[Stored dataset items]
◇ ◇ ◇ ◇

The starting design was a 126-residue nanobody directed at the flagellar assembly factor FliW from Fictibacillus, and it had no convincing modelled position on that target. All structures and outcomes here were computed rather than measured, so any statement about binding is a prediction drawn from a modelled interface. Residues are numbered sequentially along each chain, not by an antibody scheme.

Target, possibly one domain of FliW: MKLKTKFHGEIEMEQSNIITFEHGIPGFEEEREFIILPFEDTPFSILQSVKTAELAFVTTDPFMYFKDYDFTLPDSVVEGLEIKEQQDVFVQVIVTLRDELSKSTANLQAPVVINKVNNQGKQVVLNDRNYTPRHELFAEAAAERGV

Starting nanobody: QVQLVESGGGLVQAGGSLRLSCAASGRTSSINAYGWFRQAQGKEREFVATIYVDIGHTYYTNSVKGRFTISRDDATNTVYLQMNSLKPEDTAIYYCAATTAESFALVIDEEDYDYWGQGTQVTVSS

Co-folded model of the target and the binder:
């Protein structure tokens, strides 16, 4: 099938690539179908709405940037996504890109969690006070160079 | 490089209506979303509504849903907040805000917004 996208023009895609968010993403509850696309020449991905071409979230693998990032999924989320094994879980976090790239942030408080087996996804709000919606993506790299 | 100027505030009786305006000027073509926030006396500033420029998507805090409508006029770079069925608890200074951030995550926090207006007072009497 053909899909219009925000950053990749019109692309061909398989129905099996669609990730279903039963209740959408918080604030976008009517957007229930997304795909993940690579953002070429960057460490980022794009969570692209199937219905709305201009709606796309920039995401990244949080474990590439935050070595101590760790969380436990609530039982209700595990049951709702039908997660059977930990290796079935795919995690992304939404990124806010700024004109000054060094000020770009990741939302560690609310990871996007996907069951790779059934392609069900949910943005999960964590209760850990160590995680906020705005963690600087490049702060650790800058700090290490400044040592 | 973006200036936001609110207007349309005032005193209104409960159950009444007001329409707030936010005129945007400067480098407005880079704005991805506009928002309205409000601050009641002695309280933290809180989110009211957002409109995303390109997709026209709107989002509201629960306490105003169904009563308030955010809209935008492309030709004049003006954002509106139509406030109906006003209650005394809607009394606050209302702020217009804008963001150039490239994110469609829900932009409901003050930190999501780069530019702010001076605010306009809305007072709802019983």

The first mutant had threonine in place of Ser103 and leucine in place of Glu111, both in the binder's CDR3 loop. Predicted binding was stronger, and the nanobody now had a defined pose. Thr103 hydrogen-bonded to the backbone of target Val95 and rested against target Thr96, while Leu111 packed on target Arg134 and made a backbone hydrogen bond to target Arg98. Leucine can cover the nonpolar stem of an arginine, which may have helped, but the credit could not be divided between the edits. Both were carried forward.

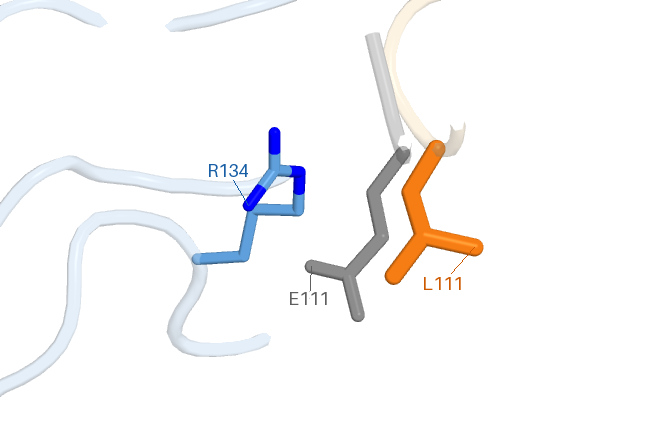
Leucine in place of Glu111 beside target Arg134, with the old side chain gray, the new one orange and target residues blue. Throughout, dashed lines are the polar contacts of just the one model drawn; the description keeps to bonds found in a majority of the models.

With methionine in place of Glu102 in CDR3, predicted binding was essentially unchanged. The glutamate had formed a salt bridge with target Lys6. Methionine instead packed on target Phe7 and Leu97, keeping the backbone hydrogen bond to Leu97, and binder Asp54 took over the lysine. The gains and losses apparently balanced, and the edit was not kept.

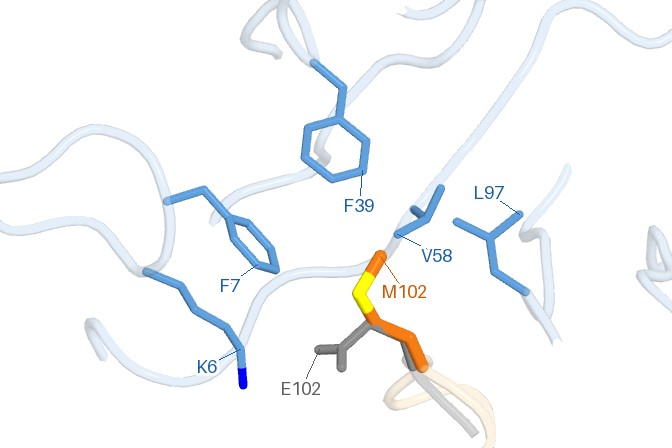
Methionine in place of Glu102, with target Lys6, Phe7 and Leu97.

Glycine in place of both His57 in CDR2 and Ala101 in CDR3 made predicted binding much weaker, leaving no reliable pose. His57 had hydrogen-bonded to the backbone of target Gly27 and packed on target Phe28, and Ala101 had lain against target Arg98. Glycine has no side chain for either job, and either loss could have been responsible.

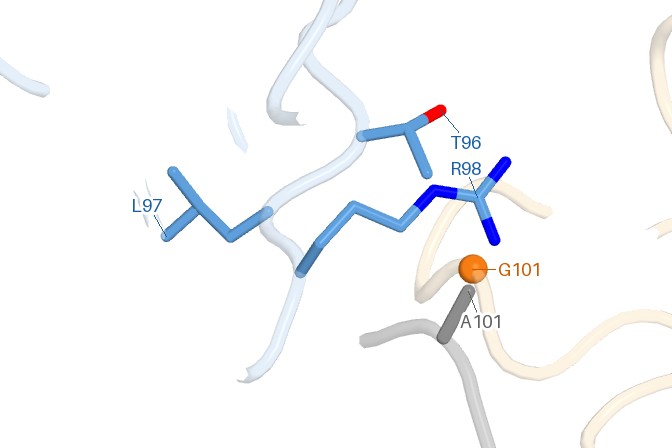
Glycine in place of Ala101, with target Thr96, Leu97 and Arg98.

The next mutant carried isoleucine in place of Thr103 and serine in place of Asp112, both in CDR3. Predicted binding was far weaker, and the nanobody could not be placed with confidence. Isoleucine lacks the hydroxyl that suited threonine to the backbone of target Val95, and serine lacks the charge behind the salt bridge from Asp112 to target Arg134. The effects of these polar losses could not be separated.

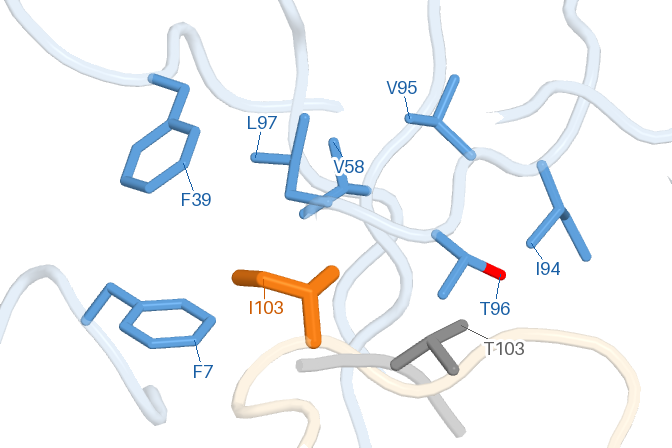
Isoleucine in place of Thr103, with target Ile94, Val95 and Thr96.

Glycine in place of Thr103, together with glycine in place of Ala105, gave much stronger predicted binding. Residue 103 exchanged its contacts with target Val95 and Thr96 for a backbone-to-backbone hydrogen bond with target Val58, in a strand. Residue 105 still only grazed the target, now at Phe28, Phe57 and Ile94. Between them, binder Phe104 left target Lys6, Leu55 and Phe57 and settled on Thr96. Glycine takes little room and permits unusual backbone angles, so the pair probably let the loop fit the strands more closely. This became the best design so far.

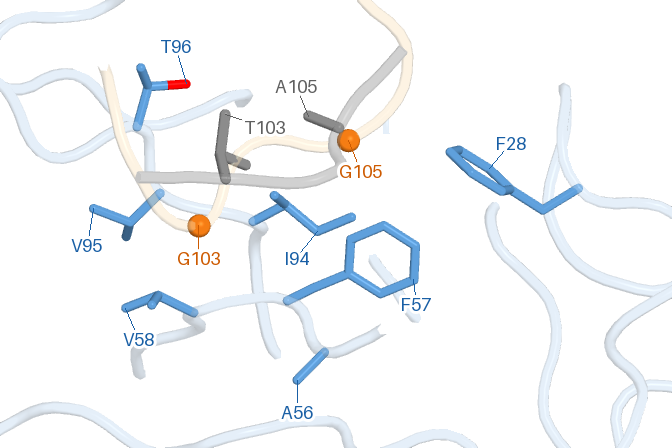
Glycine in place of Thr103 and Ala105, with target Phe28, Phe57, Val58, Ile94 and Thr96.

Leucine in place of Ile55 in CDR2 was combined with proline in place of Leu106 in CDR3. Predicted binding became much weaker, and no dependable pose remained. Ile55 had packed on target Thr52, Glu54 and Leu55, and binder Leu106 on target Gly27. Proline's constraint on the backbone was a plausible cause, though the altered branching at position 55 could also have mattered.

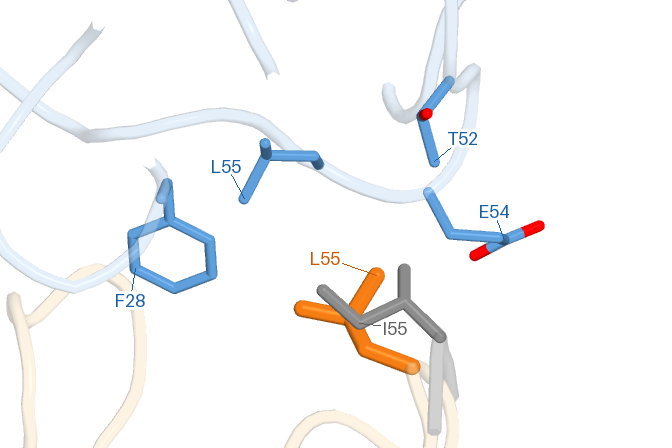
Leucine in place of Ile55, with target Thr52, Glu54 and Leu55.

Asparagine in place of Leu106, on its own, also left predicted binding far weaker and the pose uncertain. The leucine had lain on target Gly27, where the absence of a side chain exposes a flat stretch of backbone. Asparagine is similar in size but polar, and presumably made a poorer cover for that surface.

◇ ◇ ◇ ◇

■ **PROBLEM DESCRIPTION**
Pull out each line of the entries that contains "threonine".

■ **ANSWER SECTION**
The first mutant had threonine in place of Ser103 and leucine in place of Glu111, both in the binder's CDR3 loop. Predicted binding was stronger, and the nanobody now had a defined pose. Thr103 hydrogen-bonded to the backbone of target Val95 and rested against target Thr96, while Leu111 packed on target Arg134 and made a backbone hydrogen bond to target Arg98. Leucine can cover the nonpolar stem of an arginine, which may have helped, but the credit could not be divided between the edits. Both were carried forward.
The next mutant carried isoleucine in place of Thr103 and serine in place of Asp112, both in CDR3. Predicted binding was far weaker, and the nanobody could not be placed with confidence. Isoleucine lacks the hydroxyl that suited threonine to the backbone of target Val95, and serine lacks the charge behind the salt bridge from Asp112 to target Arg134. The effects of these polar losses could not be separated.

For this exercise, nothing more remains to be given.